I think this is the main factor. I didn't find his style offputting, at least to the degree others did, but I notice that I never went on an archive-binge of what he'd written.

Comment author: Viliam 21 March 2016 01:44:23PM 0 points [-]

The evidence against "empty-headed" is that his articles and comments often got highly upvoted on LW.

Comment author: gjm 21 March 2016 05:59:43PM 1 point [-]

I am arguing not that PJE is in fact empty-headed but that his writing style may have felt like that of someone empty-headed and that, if in fact he was ignored and neglected, this may be why.

But I'm a bit confused now, because if his articles and comments were highly upvoted on LW I don't think I understand in what sense you can say that "ignoring him was one of the largest mistakes of the LW community". (Of course it could still be a mistake made by, say, CFAR.)

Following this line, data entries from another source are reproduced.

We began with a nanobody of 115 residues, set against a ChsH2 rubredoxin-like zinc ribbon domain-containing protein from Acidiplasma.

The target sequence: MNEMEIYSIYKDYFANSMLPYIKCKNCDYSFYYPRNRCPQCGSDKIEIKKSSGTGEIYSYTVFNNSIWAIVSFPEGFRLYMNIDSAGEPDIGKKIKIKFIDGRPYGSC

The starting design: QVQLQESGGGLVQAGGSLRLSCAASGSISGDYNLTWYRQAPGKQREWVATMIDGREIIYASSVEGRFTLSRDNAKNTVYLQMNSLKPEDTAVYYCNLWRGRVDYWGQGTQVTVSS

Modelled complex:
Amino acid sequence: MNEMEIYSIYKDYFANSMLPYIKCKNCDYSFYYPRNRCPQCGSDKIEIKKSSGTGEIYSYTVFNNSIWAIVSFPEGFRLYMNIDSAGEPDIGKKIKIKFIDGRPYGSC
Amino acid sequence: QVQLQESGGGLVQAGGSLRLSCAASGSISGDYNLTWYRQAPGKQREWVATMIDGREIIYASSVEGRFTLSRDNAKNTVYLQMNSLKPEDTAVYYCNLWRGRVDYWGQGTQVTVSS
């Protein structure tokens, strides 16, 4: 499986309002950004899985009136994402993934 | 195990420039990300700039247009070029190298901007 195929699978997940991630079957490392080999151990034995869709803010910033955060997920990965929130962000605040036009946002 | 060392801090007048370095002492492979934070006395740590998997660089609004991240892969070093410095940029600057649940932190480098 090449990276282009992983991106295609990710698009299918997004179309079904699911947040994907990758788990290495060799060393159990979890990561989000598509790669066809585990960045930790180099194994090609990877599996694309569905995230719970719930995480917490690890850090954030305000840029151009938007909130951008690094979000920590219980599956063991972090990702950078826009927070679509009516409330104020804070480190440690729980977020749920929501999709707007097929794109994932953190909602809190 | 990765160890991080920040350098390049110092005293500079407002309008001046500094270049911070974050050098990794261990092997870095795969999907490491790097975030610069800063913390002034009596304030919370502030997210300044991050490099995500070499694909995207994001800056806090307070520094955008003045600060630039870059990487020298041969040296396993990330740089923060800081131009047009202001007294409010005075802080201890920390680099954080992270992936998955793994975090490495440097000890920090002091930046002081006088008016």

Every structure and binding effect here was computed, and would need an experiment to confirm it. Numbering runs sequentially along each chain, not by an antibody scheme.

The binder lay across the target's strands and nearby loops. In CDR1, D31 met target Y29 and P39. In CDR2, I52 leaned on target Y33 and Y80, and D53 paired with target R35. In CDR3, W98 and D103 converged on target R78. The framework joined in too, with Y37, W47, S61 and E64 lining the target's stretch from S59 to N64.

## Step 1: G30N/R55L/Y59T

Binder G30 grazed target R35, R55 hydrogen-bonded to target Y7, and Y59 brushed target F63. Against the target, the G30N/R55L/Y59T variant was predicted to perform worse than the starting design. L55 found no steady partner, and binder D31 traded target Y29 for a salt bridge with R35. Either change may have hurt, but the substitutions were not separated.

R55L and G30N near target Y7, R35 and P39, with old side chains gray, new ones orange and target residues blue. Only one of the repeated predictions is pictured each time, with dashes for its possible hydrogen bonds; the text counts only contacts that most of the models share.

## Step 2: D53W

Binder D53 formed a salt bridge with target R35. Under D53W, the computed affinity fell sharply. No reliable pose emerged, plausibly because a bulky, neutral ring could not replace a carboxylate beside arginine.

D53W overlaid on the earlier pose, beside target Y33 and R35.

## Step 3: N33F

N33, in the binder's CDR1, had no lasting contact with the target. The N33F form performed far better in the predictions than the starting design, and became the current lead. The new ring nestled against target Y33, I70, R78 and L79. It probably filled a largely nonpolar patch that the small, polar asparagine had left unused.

Comment author: Viliam 21 March 2016 09:59:58PM *  -1 points [-]

After noticing that procrastination is a serious problems for many aspiring rationalists, and that we have a domain expert on LW, the reasonable approach would be to invite him to make a lecture for CFAR seminars. (And then of course use the standard CFAR methods to measure the impact of the lecture.) Motivation is a multiplier; if the lessons actually work, CFAR would get a huge bonus not only by having these lessons for their students, but also by using them for themselves; and maybe even for the folks at MIRI to build the mechanical god faster.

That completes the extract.